Portar una bolsa de plástico en estos tiempos parece una locura, pero él lucía radiante (metafóricamente hablando) la suya. Era de un supermercado de la zona, pero sin bastarle aquella, se afanaba en conseguir otra que se hallaba en el frío, grisáceo y lánguido suelo.

Creo no haberme confundido (estoy casi seguro de que buscaba la bolsa, ese era su objetivo, y quien quiera contradecirme debe demostrar lo contrario), pero cesó sus intentos de obtener la bolsa para luego hurgar en la basura que se encontraba cerca, esperando encontrar algo… algo útil, algo novedoso, algo comestible quizá.

Y con aquella imagen en mente, reflexioné. Ese día me di cuenta de la insignificancia de nuestras vidas y de la forma reprochable en que la vivimos. De que hay unos que sufren por dinero, por amor, por abusar de las bebidas alcohólicas, por no tener el automóvil o el teléfono celular de último modelo, mientras que otros sufren por no comer durante un día entero, por ver que sus hijos no pueden cumplir sus sueños, por luchar día a día con la muerte. Descubrí que cada uno se ahorca en el nivel que le toca, que el rico y el pobre llegan con el dinero justo a fin de mes, que el optimista y el pesimista pasan las horas a la misma velocidad, que no tiene relevancia quién eres para contraer el resfriado común.

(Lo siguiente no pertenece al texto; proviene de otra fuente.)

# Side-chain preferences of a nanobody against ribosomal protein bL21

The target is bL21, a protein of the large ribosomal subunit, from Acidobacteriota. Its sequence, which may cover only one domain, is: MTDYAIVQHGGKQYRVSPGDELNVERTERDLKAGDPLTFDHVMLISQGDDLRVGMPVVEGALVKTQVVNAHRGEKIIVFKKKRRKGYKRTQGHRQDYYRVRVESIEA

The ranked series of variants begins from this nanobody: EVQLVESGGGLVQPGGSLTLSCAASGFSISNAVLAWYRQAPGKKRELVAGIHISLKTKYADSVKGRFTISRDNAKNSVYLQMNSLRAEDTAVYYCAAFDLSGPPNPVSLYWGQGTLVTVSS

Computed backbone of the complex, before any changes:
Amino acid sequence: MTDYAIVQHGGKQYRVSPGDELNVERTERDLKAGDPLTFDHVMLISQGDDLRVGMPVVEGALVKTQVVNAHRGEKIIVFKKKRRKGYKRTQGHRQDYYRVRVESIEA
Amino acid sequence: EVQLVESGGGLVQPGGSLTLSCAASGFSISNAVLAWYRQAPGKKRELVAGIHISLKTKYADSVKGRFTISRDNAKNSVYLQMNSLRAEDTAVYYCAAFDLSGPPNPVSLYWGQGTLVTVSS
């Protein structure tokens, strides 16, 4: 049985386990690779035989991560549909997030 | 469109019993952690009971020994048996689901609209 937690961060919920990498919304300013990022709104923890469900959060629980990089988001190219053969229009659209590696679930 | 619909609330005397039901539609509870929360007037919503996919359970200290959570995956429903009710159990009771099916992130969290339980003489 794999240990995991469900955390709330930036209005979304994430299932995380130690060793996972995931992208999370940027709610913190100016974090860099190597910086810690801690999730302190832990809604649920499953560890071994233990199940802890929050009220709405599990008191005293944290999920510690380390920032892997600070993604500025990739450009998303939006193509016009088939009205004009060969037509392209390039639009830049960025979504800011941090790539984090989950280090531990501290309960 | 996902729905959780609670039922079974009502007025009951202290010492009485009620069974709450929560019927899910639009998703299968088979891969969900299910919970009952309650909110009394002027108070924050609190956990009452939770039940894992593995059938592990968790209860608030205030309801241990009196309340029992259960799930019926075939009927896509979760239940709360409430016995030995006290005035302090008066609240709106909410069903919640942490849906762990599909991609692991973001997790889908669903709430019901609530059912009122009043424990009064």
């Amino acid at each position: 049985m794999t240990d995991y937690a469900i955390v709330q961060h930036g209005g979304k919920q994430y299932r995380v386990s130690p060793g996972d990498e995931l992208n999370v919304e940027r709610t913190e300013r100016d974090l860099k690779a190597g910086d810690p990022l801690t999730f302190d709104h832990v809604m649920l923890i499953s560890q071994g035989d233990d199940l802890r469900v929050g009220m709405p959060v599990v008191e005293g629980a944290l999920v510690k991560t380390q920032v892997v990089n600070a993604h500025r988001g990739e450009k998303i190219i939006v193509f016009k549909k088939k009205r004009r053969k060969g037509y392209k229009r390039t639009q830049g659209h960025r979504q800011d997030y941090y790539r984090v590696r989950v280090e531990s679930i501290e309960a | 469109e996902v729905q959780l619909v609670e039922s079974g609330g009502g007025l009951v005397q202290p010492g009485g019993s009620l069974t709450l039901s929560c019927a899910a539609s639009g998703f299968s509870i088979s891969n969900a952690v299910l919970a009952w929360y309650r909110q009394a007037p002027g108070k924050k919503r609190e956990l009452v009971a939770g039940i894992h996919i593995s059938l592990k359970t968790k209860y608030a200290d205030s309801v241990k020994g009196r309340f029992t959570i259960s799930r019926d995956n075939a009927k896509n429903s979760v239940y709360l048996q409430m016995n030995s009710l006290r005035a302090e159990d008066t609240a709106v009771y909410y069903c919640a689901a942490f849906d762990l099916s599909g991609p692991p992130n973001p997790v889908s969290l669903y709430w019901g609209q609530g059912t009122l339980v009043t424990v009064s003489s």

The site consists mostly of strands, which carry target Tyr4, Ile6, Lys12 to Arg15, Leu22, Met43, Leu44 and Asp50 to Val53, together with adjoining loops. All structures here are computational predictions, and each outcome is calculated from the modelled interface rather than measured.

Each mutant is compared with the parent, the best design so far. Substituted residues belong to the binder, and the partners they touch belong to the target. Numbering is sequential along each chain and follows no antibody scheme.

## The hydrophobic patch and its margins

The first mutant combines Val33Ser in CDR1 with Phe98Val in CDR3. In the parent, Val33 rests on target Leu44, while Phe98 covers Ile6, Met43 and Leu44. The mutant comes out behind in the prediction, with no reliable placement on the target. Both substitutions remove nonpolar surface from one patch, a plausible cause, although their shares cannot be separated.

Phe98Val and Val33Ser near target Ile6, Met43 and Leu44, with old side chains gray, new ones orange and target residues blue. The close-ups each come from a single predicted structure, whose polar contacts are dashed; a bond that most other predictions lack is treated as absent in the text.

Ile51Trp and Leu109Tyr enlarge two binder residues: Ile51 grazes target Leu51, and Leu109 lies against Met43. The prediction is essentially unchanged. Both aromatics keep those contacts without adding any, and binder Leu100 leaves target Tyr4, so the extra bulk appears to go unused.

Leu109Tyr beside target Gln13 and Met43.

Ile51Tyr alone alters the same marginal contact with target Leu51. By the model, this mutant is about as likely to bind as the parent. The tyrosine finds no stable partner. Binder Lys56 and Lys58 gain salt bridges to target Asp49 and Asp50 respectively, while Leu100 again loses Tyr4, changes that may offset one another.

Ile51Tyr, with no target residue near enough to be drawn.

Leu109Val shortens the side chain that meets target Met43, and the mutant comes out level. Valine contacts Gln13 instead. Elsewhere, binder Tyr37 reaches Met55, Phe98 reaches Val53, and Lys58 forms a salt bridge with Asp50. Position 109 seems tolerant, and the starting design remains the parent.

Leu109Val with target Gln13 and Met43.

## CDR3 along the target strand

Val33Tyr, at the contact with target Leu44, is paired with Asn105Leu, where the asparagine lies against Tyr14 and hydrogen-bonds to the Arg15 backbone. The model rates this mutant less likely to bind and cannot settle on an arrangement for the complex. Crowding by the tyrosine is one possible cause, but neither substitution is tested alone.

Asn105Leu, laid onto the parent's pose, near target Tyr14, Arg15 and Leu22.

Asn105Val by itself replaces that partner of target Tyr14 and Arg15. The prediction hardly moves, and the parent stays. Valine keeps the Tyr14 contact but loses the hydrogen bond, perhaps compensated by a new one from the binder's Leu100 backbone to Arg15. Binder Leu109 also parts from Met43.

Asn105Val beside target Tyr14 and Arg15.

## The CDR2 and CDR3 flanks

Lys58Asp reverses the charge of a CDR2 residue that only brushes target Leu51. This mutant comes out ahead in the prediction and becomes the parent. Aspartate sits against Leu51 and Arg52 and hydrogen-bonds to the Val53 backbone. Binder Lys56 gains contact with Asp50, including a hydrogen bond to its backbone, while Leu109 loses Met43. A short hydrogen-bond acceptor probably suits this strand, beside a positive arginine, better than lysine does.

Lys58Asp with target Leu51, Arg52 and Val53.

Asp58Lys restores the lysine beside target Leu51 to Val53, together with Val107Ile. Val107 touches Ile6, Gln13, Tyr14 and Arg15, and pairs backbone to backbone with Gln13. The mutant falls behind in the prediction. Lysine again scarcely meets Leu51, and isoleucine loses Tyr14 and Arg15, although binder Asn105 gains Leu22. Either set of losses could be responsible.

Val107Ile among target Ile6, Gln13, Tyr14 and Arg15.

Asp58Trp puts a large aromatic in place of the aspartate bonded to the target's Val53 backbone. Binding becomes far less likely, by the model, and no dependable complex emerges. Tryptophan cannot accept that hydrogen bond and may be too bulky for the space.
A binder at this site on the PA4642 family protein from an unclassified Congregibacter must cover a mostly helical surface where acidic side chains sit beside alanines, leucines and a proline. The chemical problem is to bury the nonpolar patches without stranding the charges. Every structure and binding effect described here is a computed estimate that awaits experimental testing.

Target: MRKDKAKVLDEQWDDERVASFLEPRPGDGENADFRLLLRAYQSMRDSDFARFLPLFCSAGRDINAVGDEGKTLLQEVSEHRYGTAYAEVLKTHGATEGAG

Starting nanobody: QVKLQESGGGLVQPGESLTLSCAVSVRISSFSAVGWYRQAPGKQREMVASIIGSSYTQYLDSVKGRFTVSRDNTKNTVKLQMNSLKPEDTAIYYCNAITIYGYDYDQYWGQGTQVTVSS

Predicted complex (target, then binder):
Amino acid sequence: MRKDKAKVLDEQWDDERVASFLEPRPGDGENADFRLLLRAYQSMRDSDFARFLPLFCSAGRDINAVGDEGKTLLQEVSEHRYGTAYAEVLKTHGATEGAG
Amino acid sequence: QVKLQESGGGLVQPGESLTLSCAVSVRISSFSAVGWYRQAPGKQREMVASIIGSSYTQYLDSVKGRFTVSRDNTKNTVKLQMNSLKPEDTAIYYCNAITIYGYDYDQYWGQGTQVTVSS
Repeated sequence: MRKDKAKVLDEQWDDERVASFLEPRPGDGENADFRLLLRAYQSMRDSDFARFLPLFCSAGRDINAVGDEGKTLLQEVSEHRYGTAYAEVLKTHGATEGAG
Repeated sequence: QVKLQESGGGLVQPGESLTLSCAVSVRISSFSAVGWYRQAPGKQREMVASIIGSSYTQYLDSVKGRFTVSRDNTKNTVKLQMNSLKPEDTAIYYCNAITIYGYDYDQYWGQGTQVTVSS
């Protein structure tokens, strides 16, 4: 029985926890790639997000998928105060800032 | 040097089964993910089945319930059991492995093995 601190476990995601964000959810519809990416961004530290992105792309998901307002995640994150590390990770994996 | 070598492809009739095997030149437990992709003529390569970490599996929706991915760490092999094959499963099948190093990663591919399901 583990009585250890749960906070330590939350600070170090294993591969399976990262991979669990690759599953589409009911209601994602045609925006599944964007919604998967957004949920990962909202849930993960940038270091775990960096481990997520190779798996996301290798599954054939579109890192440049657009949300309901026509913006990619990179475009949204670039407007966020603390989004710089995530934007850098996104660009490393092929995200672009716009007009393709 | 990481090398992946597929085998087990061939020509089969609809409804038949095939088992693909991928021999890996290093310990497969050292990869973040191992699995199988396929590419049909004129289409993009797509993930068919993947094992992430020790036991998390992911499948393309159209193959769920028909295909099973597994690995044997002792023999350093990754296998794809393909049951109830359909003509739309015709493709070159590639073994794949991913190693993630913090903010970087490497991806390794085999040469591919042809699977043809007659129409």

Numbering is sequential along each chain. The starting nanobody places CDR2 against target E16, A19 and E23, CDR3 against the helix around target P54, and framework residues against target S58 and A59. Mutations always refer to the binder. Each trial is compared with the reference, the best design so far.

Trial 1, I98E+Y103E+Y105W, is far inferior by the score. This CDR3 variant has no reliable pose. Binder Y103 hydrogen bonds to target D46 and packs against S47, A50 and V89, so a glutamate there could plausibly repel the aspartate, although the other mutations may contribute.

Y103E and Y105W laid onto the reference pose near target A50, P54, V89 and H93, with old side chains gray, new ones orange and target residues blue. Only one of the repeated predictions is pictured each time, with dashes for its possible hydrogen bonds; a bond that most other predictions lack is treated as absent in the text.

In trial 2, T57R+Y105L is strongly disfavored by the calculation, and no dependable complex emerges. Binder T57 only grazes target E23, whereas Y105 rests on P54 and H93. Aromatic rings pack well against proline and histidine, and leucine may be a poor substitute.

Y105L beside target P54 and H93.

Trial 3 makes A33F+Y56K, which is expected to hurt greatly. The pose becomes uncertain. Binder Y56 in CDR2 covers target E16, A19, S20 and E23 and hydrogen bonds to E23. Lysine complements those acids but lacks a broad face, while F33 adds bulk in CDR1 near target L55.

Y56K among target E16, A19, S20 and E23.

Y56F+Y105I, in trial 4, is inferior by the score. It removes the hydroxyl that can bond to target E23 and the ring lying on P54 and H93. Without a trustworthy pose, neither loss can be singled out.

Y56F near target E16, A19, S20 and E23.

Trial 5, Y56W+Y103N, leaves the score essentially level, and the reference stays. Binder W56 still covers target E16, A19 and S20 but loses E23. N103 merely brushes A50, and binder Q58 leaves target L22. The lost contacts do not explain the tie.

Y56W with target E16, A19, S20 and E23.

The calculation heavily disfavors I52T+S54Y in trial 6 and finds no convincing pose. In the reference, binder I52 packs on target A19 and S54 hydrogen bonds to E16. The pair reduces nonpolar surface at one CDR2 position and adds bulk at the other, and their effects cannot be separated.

Pero, como era de esperarse, tan sólo un segundo me bastó… nunca detuve mi marcha y nunca pensé detenerla, mi vida siguió su curso tan vertiginosa como siempre. Llegué a mi destino, tuve un comportamiento éticamente correcto y dormí en la cama de siempre sin el menor rastro de haber clavado mi vista en una escena tan desgarradoramente normal.